• TASK ITEM:
Scan the material and copy every line in which "acid" appears.

• RECORDS FOR THIS TASK:
········

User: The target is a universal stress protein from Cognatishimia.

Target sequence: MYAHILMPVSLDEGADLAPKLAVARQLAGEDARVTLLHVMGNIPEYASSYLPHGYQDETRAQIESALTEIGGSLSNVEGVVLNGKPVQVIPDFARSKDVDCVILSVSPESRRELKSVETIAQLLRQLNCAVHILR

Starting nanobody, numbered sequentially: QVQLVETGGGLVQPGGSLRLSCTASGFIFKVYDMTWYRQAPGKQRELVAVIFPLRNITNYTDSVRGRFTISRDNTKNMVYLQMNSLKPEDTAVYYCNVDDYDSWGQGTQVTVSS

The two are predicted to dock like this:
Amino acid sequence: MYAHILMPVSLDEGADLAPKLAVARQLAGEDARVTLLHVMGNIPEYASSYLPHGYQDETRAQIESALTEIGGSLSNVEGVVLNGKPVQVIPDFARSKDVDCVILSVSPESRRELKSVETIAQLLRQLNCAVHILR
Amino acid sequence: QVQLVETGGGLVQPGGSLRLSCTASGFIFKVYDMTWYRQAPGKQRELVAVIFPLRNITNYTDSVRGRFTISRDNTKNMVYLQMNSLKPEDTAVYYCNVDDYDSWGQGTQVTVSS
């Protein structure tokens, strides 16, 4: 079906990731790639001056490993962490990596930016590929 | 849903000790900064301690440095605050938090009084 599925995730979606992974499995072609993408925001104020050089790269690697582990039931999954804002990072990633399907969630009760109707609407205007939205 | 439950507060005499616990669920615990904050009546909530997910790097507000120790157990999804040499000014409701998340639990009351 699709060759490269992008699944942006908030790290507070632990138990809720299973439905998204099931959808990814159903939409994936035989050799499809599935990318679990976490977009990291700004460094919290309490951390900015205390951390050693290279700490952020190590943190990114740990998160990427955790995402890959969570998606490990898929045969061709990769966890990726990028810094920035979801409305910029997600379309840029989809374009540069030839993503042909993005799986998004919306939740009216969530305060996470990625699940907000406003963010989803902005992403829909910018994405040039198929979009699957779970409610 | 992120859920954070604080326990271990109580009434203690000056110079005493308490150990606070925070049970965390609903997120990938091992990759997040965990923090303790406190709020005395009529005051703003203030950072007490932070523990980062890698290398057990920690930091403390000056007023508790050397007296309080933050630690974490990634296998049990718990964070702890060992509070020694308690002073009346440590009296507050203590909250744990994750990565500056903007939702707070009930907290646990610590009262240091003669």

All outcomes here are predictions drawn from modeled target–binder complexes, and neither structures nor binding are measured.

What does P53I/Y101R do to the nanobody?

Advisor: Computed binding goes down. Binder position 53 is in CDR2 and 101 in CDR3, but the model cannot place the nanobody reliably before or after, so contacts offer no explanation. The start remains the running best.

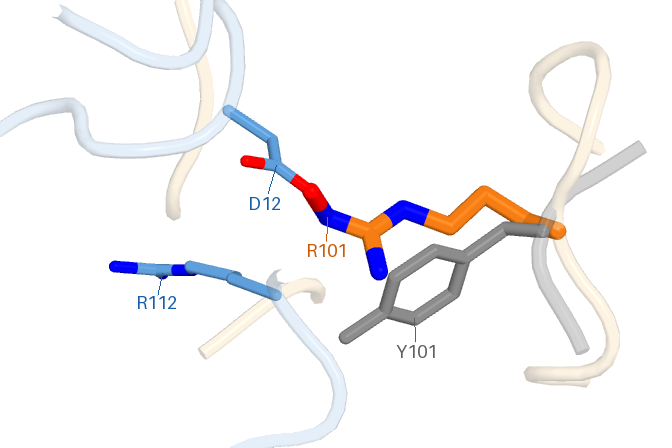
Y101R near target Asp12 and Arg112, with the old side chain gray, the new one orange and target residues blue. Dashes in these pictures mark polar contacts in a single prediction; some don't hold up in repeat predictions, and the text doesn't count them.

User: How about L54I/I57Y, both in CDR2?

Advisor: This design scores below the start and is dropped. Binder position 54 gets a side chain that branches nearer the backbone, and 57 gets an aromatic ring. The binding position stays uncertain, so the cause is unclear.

········

• ANSWER BOX:
Amino acid sequence: MYAHILMPVSLDEGADLAPKLAVARQLAGEDARVTLLHVMGNIPEYASSYLPHGYQDETRAQIESALTEIGGSLSNVEGVVLNGKPVQVIPDFARSKDVDCVILSVSPESRRELKSVETIAQLLRQLNCAVHILR
Amino acid sequence: QVQLVETGGGLVQPGGSLRLSCTASGFIFKVYDMTWYRQAPGKQRELVAVIFPLRNITNYTDSVRGRFTISRDNTKNMVYLQMNSLKPEDTAVYYCNVDDYDSWGQGTQVTVSS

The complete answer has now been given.